Collected data entries:
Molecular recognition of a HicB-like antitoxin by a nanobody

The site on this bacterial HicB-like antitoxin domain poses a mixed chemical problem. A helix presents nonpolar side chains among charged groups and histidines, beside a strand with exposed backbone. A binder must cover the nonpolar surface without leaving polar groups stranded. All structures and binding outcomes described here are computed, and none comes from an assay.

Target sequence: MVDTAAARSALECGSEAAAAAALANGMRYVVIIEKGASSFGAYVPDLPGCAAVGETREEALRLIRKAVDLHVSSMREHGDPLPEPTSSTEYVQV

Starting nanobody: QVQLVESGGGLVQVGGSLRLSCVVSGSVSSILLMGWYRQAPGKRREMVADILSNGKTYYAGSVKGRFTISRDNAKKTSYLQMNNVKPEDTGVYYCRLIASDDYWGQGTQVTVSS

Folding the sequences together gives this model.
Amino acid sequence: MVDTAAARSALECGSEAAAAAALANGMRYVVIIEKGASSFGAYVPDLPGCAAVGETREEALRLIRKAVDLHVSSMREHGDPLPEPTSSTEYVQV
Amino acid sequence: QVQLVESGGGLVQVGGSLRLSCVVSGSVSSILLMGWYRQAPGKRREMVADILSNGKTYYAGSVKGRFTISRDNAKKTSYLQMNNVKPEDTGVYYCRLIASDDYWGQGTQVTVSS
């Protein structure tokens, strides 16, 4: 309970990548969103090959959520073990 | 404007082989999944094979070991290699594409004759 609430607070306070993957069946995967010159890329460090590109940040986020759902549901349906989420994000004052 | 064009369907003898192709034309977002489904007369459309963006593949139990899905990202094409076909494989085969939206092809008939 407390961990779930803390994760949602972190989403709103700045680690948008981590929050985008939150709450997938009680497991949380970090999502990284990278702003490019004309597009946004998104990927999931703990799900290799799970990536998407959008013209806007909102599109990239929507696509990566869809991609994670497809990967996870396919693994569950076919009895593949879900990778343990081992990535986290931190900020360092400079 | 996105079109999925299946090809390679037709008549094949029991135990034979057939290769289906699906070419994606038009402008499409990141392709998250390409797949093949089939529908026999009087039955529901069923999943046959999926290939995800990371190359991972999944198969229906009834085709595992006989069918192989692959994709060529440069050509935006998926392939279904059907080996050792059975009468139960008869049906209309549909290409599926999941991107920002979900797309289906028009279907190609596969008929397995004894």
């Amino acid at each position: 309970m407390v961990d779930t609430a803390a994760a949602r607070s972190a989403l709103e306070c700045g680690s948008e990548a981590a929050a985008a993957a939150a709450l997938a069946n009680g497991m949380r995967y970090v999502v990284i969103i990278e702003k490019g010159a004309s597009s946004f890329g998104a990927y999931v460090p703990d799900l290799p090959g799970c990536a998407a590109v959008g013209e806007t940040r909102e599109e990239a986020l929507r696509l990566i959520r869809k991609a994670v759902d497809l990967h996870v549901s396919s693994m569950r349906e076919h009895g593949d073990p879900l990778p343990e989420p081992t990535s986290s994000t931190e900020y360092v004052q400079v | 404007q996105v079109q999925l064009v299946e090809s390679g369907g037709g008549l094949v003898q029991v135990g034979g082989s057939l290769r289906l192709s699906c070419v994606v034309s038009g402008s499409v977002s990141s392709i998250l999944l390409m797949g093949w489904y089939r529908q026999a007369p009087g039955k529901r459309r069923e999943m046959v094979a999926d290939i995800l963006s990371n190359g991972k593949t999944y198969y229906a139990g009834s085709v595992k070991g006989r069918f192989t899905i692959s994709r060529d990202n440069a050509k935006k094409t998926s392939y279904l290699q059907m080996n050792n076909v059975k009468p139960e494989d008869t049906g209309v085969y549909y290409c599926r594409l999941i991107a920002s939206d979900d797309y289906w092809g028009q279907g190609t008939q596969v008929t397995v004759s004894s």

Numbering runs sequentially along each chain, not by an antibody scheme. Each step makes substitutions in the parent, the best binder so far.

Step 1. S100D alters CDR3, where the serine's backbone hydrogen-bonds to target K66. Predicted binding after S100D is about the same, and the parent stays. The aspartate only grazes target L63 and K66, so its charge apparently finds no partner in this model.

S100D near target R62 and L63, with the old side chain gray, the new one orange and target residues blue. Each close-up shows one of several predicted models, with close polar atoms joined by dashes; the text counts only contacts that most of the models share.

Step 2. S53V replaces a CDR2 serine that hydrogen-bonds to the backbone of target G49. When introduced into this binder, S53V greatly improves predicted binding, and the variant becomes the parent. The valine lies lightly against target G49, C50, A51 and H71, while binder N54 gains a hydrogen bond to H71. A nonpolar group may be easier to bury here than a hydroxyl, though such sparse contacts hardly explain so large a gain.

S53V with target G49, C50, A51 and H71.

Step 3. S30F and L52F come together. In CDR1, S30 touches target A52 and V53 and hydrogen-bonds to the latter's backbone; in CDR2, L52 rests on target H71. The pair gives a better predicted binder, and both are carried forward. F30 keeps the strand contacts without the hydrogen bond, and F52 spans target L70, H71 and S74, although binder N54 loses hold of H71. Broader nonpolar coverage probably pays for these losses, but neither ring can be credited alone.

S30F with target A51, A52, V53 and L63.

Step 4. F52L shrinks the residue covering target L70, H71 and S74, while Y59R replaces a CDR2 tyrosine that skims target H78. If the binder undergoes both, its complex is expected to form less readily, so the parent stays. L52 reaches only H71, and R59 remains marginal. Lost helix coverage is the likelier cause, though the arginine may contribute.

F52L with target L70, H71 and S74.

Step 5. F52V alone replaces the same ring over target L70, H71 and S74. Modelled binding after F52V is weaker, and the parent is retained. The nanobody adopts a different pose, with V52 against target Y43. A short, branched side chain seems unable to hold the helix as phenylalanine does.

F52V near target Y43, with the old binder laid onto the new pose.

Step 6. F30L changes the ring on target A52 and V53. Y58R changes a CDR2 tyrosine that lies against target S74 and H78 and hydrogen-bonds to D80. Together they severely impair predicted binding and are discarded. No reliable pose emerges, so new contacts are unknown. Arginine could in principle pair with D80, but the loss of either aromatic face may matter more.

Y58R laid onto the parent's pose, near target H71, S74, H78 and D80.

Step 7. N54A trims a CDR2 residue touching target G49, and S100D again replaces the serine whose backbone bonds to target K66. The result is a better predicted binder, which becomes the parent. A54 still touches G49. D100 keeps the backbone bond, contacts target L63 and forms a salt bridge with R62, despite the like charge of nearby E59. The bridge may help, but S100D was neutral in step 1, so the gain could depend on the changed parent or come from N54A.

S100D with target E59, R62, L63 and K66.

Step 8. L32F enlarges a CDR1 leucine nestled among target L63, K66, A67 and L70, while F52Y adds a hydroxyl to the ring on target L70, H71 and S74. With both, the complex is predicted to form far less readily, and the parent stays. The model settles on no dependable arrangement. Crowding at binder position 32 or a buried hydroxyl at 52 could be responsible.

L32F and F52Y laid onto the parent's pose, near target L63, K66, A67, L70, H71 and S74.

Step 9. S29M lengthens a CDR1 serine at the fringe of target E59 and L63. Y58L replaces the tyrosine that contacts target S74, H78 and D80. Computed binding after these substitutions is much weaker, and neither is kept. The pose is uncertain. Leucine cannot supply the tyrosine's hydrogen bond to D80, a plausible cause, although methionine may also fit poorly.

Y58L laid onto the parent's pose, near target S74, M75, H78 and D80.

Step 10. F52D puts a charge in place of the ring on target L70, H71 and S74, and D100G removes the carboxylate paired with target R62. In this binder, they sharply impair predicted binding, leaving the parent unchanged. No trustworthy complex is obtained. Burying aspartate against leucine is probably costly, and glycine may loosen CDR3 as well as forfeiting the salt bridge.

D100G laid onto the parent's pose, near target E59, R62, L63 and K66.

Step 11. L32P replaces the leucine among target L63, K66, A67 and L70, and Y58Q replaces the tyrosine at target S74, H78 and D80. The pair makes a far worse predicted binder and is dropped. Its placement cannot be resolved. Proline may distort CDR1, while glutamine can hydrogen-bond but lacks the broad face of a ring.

■ PROMPT: In the data above, find the line with "S30F with target A51, A52, V53 and L63." and the line with "S100D with target E59, R62, L63 and K66.". Retype both, plus every line between them, exactly.

■ SOLUTION TO THIS PROBLEM:
S30F with target A51, A52, V53 and L63.

Step 4. F52L shrinks the residue covering target L70, H71 and S74, while Y59R replaces a CDR2 tyrosine that skims target H78. If the binder undergoes both, its complex is expected to form less readily, so the parent stays. L52 reaches only H71, and R59 remains marginal. Lost helix coverage is the likelier cause, though the arginine may contribute.

F52L with target L70, H71 and S74.

Step 5. F52V alone replaces the same ring over target L70, H71 and S74. Modelled binding after F52V is weaker, and the parent is retained. The nanobody adopts a different pose, with V52 against target Y43. A short, branched side chain seems unable to hold the helix as phenylalanine does.

F52V near target Y43, with the old binder laid onto the new pose.

Step 6. F30L changes the ring on target A52 and V53. Y58R changes a CDR2 tyrosine that lies against target S74 and H78 and hydrogen-bonds to D80. Together they severely impair predicted binding and are discarded. No reliable pose emerges, so new contacts are unknown. Arginine could in principle pair with D80, but the loss of either aromatic face may matter more.

Y58R laid onto the parent's pose, near target H71, S74, H78 and D80.

Step 7. N54A trims a CDR2 residue touching target G49, and S100D again replaces the serine whose backbone bonds to target K66. The result is a better predicted binder, which becomes the parent. A54 still touches G49. D100 keeps the backbone bond, contacts target L63 and forms a salt bridge with R62, despite the like charge of nearby E59. The bridge may help, but S100D was neutral in step 1, so the gain could depend on the changed parent or come from N54A.

S100D with target E59, R62, L63 and K66.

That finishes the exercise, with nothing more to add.